§ **WHAT YOU HAVE TO DO**
Given the entries below, would you transcribe exactly the lines starting at the one with "Glycine 101 to" and ending at the one with "## Variant 5", both kept, pictures omitted, nothing extra?

Dataset records:

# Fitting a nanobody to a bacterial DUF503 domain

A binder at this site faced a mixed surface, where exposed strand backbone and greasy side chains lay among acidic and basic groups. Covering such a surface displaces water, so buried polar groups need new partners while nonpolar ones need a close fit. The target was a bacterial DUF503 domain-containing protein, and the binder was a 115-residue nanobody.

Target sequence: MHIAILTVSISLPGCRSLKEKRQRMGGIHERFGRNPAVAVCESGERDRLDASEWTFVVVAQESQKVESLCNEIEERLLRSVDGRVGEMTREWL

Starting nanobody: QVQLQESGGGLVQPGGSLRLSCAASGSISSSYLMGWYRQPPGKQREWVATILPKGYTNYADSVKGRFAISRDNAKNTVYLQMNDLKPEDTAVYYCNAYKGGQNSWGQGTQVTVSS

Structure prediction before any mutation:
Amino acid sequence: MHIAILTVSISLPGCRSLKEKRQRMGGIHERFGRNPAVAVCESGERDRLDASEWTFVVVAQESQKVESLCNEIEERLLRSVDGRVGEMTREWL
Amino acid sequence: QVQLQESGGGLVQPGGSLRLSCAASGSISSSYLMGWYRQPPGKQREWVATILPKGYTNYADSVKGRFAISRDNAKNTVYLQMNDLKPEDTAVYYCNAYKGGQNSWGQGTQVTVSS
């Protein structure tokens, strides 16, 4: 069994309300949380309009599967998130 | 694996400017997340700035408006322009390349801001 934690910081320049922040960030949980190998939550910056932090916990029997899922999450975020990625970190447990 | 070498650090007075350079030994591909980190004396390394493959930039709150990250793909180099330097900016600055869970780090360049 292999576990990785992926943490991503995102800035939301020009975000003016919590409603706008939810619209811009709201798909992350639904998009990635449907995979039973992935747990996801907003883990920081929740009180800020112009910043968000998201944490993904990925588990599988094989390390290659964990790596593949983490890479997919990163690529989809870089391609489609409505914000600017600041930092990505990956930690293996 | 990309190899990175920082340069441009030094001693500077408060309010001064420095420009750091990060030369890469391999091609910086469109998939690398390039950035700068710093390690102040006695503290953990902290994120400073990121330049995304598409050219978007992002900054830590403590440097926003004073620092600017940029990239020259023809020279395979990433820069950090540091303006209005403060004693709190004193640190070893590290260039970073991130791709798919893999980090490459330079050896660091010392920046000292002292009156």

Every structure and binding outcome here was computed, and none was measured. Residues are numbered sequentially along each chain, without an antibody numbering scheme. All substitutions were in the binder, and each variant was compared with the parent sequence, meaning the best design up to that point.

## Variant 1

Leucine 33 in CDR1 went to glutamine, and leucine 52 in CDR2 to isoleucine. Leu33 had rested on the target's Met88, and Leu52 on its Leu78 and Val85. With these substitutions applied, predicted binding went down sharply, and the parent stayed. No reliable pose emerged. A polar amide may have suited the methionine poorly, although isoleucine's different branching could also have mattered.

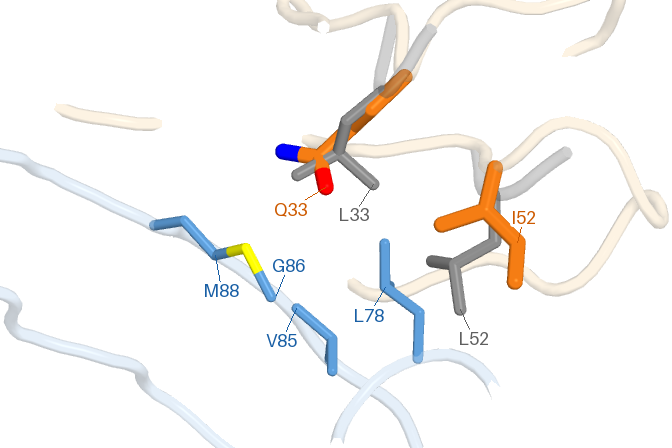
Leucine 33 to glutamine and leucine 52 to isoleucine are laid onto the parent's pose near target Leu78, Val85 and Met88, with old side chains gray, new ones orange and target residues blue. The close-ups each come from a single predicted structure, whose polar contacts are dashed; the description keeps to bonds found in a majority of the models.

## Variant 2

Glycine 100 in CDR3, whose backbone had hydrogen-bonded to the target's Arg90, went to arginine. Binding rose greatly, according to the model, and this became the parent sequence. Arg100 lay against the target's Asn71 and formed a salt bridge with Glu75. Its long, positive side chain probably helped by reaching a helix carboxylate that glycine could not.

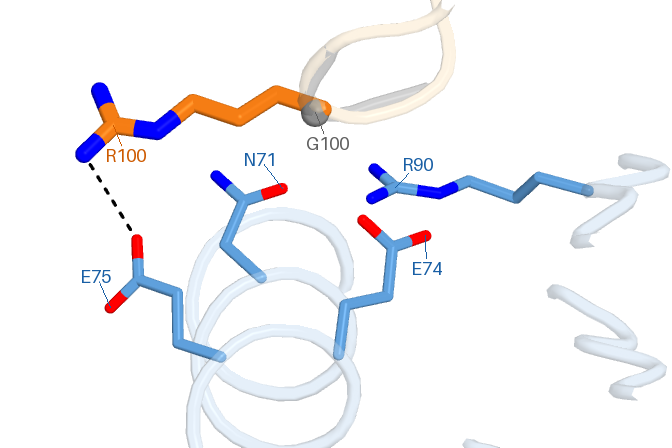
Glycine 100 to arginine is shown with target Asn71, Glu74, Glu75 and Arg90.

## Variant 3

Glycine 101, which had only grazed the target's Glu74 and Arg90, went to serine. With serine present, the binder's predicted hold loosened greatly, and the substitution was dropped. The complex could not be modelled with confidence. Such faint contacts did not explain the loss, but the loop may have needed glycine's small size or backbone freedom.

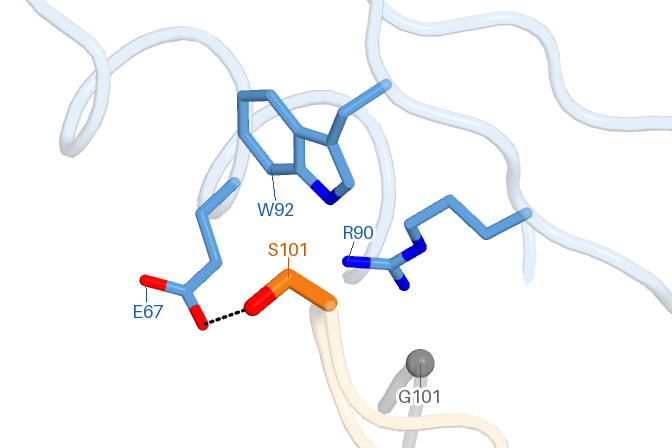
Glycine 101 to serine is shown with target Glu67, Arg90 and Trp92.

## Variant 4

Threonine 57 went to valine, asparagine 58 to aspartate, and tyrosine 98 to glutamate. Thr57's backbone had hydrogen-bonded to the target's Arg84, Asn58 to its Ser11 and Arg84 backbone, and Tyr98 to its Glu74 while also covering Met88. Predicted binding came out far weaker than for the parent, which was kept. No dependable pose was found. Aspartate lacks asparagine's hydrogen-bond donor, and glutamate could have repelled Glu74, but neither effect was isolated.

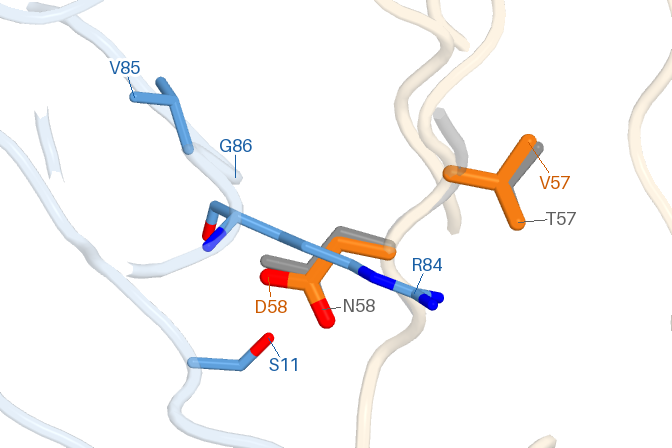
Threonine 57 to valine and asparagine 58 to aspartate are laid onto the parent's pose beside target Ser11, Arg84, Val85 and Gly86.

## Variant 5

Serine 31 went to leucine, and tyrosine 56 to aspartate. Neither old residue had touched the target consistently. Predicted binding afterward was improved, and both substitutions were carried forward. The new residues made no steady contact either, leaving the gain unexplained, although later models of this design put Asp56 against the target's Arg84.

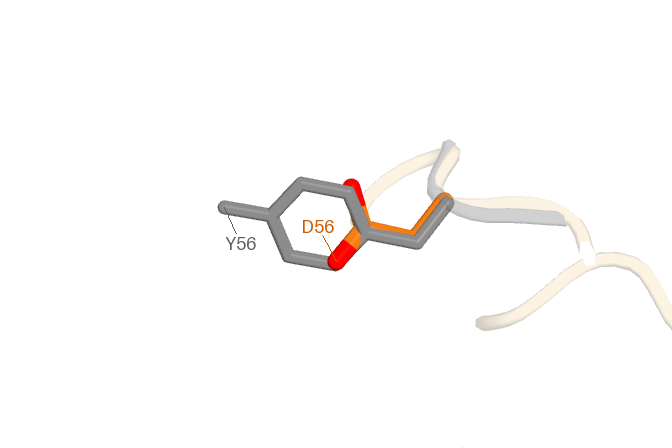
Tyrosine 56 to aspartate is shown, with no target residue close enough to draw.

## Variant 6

§ **ANSWER TO THE EXERCISE**
Glycine 101 to serine is shown with target Glu67, Arg90 and Trp92.

## Variant 4

Threonine 57 went to valine, asparagine 58 to aspartate, and tyrosine 98 to glutamate. Thr57's backbone had hydrogen-bonded to the target's Arg84, Asn58 to its Ser11 and Arg84 backbone, and Tyr98 to its Glu74 while also covering Met88. Predicted binding came out far weaker than for the parent, which was kept. No dependable pose was found. Aspartate lacks asparagine's hydrogen-bond donor, and glutamate could have repelled Glu74, but neither effect was isolated.

Threonine 57 to valine and asparagine 58 to aspartate are laid onto the parent's pose beside target Ser11, Arg84, Val85 and Gly86.

## Variant 5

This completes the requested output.